* [Required work] The lines to repeat are those below from the one containing "M72Y/Q77V near target" down to the one containing "The surface this", both included; reproduce them exactly and nothing else.

* [Dataset content]
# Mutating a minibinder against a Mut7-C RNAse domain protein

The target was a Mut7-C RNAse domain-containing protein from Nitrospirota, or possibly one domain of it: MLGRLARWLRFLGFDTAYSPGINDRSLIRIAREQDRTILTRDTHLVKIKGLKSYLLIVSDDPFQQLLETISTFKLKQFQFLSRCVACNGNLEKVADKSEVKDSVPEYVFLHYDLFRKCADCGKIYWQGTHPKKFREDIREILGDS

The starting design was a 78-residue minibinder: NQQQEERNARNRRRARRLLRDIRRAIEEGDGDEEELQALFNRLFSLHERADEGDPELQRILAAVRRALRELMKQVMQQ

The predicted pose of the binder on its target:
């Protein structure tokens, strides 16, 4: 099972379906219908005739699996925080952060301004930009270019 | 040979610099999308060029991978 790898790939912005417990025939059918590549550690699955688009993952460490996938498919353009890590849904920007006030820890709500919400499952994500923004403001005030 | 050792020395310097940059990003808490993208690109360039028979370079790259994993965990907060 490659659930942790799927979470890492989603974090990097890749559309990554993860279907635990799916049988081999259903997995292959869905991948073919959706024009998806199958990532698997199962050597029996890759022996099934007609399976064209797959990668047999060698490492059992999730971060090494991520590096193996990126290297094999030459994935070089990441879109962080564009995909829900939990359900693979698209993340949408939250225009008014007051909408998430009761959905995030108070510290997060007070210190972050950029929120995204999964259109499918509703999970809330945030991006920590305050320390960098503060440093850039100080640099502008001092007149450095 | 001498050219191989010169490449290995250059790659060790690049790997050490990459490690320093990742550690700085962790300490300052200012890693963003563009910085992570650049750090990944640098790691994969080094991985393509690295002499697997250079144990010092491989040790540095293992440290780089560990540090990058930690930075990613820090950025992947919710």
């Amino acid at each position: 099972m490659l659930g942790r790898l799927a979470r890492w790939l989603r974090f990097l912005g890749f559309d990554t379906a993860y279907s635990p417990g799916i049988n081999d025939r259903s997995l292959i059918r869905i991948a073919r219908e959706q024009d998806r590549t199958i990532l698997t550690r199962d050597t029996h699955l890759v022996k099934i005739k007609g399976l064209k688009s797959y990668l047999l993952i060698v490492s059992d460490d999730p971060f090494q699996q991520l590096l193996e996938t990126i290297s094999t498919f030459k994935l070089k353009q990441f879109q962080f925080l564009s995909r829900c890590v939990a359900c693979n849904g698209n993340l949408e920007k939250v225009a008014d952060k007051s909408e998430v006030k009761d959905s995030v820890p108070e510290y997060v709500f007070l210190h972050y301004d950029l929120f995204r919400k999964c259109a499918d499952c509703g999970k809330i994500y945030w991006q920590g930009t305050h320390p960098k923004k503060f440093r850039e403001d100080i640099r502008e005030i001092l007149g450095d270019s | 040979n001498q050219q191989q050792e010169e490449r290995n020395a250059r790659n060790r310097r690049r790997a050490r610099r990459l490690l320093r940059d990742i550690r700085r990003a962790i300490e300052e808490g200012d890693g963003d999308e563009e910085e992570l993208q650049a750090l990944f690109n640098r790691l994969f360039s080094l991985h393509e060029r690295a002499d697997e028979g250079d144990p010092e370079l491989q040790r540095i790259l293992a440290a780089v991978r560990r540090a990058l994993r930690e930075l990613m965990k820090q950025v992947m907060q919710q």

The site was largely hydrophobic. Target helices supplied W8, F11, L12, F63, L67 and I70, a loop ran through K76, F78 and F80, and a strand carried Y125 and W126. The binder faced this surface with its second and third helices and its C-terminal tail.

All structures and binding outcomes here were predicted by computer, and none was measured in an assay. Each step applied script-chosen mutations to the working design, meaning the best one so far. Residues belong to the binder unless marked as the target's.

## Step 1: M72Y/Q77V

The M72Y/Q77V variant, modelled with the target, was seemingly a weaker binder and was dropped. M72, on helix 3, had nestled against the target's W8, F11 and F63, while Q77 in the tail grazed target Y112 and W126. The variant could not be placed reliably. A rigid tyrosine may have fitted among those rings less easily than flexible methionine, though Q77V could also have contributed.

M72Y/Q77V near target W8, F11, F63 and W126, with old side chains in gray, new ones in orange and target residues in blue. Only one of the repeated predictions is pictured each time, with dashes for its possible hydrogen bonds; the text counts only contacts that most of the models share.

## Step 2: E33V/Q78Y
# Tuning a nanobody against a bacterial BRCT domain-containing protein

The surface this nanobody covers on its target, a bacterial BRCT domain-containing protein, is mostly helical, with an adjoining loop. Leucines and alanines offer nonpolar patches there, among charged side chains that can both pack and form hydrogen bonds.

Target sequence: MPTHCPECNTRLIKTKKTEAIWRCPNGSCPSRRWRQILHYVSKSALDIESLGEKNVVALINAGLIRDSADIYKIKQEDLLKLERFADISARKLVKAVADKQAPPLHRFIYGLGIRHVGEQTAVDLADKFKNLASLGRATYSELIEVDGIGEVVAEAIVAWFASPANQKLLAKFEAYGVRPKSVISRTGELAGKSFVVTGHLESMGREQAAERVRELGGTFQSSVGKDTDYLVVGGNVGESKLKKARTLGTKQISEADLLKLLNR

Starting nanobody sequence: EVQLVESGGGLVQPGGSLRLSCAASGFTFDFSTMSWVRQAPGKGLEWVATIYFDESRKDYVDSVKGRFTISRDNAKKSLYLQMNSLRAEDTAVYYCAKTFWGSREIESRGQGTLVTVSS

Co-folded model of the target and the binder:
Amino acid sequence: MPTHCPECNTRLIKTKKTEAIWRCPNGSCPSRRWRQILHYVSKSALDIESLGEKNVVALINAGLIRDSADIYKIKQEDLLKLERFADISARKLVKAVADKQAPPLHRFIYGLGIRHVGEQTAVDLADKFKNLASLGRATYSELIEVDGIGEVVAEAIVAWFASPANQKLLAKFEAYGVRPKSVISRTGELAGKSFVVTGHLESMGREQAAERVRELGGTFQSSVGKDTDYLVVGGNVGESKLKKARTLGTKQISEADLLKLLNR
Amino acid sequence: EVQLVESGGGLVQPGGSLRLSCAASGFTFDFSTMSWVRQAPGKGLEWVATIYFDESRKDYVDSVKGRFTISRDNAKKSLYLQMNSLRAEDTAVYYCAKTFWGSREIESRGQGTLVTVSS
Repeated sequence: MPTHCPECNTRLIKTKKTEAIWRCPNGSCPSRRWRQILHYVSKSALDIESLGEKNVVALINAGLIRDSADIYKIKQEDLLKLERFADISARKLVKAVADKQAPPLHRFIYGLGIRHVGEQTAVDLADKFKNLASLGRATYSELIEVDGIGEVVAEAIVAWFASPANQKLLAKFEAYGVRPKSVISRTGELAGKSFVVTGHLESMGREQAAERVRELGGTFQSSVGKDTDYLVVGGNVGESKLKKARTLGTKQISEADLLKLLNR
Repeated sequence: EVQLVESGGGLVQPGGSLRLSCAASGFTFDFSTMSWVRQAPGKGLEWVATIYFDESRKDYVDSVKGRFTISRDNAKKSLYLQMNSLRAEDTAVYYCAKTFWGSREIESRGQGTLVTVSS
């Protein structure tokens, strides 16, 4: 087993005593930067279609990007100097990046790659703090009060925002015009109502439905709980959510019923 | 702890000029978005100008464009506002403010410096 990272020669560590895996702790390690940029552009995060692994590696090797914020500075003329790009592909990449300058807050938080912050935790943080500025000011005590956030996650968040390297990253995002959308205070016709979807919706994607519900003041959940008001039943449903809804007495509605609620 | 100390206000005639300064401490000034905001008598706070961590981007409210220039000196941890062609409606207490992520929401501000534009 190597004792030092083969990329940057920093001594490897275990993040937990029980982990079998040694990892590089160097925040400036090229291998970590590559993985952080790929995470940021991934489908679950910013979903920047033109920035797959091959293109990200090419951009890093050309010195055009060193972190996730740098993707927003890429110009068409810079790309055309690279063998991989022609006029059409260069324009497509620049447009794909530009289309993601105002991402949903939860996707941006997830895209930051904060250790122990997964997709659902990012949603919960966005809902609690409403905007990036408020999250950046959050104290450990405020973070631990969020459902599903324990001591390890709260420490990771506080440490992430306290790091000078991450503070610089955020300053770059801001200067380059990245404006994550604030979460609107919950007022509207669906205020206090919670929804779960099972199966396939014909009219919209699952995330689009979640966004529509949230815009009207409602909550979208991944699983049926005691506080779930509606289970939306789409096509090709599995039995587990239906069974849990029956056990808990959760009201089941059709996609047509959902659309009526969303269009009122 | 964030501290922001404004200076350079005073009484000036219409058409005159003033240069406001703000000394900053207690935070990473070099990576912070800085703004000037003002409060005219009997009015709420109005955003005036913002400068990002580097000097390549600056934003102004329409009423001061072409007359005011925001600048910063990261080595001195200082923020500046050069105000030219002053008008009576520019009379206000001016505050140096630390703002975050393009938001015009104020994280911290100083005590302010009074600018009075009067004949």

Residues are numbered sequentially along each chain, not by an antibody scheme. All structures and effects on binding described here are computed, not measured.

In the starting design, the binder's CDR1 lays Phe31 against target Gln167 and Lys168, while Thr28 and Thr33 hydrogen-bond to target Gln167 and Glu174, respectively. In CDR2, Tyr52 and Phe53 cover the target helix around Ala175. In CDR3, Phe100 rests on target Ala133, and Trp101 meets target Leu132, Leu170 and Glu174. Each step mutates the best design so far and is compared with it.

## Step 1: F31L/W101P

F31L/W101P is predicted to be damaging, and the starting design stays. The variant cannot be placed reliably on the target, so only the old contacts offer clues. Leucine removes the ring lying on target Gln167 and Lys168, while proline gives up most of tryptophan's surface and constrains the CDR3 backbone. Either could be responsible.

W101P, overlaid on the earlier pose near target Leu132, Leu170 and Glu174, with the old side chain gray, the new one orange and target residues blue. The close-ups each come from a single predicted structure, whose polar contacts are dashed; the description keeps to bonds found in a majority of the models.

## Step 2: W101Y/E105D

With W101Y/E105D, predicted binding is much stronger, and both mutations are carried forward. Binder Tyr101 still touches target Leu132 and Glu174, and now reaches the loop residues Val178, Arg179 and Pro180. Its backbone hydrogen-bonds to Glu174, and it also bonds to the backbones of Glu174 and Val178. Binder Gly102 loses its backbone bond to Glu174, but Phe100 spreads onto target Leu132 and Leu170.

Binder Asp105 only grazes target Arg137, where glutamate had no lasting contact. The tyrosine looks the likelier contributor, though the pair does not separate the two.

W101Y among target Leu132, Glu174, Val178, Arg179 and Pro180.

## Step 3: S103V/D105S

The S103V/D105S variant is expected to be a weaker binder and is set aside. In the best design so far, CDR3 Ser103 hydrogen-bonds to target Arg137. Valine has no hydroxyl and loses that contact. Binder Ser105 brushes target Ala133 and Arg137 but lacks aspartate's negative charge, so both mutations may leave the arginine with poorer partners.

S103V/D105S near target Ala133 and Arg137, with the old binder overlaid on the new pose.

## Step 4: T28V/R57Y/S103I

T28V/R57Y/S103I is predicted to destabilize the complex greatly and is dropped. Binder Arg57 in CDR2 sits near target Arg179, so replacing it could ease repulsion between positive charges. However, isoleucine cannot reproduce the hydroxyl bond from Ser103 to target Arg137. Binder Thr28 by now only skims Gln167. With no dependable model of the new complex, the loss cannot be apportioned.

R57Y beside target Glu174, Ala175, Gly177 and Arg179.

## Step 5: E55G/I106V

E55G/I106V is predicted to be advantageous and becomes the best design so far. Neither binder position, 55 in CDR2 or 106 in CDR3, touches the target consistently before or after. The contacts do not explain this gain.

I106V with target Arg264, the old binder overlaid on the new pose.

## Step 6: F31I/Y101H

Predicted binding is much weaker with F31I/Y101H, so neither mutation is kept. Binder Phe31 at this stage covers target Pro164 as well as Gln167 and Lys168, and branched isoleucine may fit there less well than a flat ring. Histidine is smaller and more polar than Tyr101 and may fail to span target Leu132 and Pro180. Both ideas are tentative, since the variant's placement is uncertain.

* [Answer below]
M72Y/Q77V near target W8, F11, F63 and W126, with old side chains in gray, new ones in orange and target residues in blue. Only one of the repeated predictions is pictured each time, with dashes for its possible hydrogen bonds; the text counts only contacts that most of the models share.

## Step 2: E33V/Q78Y
# Tuning a nanobody against a bacterial BRCT domain-containing protein

The surface this nanobody covers on its target, a bacterial BRCT domain-containing protein, is mostly helical, with an adjoining loop. Leucines and alanines offer nonpolar patches there, among charged side chains that can both pack and form hydrogen bonds.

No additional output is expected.